If you are baking a cake that calls for one more egg than you have available, you can substitute 1 teaspoon cornflour.

  • Or go fruity

Replace one egg in a cake or sweet bread recipe with one small mashed banana or 120ml pureed apple. For lovely moist chocolate cake, try substituting mashed prunes.

  • Spaghetti cake tester

If you don’t have a wire cake tester, use an uncooked strand of spaghetti instead. Gently push the spaghetti into the centre of the cake and pull it out. If your spaghetti comes out clean, the cake is done.

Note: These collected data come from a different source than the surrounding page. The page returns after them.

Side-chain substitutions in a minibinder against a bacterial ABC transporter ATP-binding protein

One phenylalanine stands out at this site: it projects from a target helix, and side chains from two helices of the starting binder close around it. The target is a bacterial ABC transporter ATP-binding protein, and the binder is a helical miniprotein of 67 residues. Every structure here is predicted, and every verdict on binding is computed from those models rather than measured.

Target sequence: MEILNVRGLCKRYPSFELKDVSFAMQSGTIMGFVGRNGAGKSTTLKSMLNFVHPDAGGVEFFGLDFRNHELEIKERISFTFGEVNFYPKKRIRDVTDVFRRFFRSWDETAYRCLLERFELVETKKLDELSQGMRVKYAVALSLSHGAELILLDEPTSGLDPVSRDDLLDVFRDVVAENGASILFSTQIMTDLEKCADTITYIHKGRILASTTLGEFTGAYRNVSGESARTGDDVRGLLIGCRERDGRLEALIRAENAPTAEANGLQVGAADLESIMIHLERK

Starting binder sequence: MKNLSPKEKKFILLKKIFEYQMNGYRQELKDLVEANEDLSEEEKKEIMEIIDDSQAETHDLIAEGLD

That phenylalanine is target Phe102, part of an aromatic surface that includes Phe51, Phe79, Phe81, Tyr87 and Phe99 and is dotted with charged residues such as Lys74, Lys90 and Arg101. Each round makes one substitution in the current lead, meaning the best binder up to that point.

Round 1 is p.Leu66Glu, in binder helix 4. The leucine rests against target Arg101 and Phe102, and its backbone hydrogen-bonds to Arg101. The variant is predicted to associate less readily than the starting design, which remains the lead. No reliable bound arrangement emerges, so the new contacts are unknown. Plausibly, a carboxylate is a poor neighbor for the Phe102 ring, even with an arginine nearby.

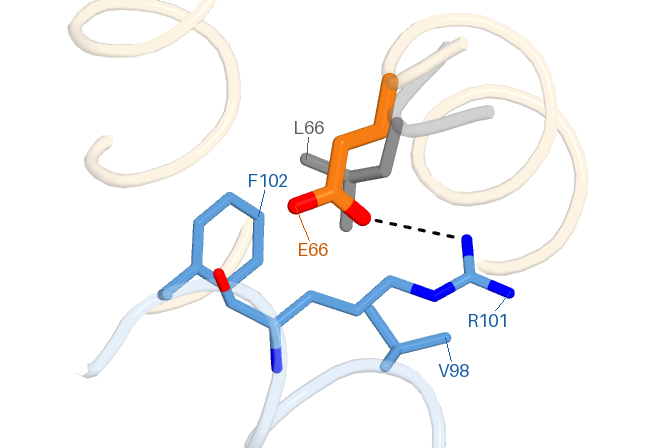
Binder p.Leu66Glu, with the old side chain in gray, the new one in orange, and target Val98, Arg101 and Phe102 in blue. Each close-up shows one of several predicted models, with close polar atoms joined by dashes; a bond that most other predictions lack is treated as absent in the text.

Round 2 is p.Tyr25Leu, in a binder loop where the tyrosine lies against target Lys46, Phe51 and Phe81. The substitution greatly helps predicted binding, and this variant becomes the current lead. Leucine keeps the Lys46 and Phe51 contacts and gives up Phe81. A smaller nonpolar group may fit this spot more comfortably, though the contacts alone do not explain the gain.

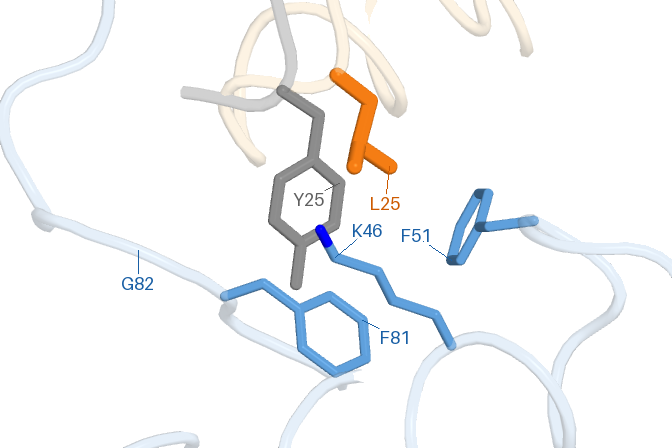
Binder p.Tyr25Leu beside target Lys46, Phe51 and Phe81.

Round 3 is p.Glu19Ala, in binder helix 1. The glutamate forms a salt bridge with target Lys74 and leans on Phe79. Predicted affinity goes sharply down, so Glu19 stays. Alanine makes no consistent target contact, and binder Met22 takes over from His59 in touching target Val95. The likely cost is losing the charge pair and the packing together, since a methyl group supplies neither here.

  • Improvised cake decorator

Use a washed plastic mustard or tomato sauce squirt bottle as a cake decorating tool. Fill it with icing, then simply pipe scallops, flowers and other designs onto cakes with ease. Or use it to make squiggles of pesto or cream on top of soups or chocolate on desserts.

  • Pie bubbling over?

If a pie starts bubbling over as it is baking, cover the spills with salt. You’ll prevent the spill from burning and avoid the terrible scorched smell. Best of all, the treated overflow will bake into a dry, light crust that you can wipe off easily when the oven has cooled.

  • Make piecrust flakier

Flaky piecrusts are the talented baker’s hallmark. You can improve the flakiness by replacing 1 tablespoon iced water in a crust recipe with 1 tablespoon chilled lemon juice or white vinegar.

  • Fruit piecrusts too soggy?

To keep the juice in fruit from seeping into the crust of a baking pie, crumble up something to absorb it. A layer of plain, crisp flatbread will absorb the juice and introduce a savoury note to the pie, while biscotti or amaretti cookies will keep it tasting sweet.

  • Slice meringue with ease

Your knife will glide through a meringue-topped pie if you butter it on both sides before slicing. It’s a 10-second solution, if that.

  • Thrifty chocolates

If you’re a chocoholic, have extra freezer space and love saving money, buy chocolate Easter bunnies and Santas after the holidays when prices are low. Store them in the freezer and shave off chocolate curls to use in cooking. Or melt to create new chocolate shapes. Or, if you prefer, just thaw a Santa or bunny and gobble it up whenever you need a chocolate fix.

  • Have coffee over ice

To make a coffee granita, pour cooled, freshly brewed black coffee into several small containers such as clean yogurt pots, to freeze. When frozen, remove the pots and then put the frozen coffee into a food processor. Process on Low until crystals form. Spoon the crystals into the cups and freeze again for about half an hour before serving.

Or add milk and sugar to your coffee before freezing. Good toppings for granita include whipped cream and a sprinkling of cinnamon.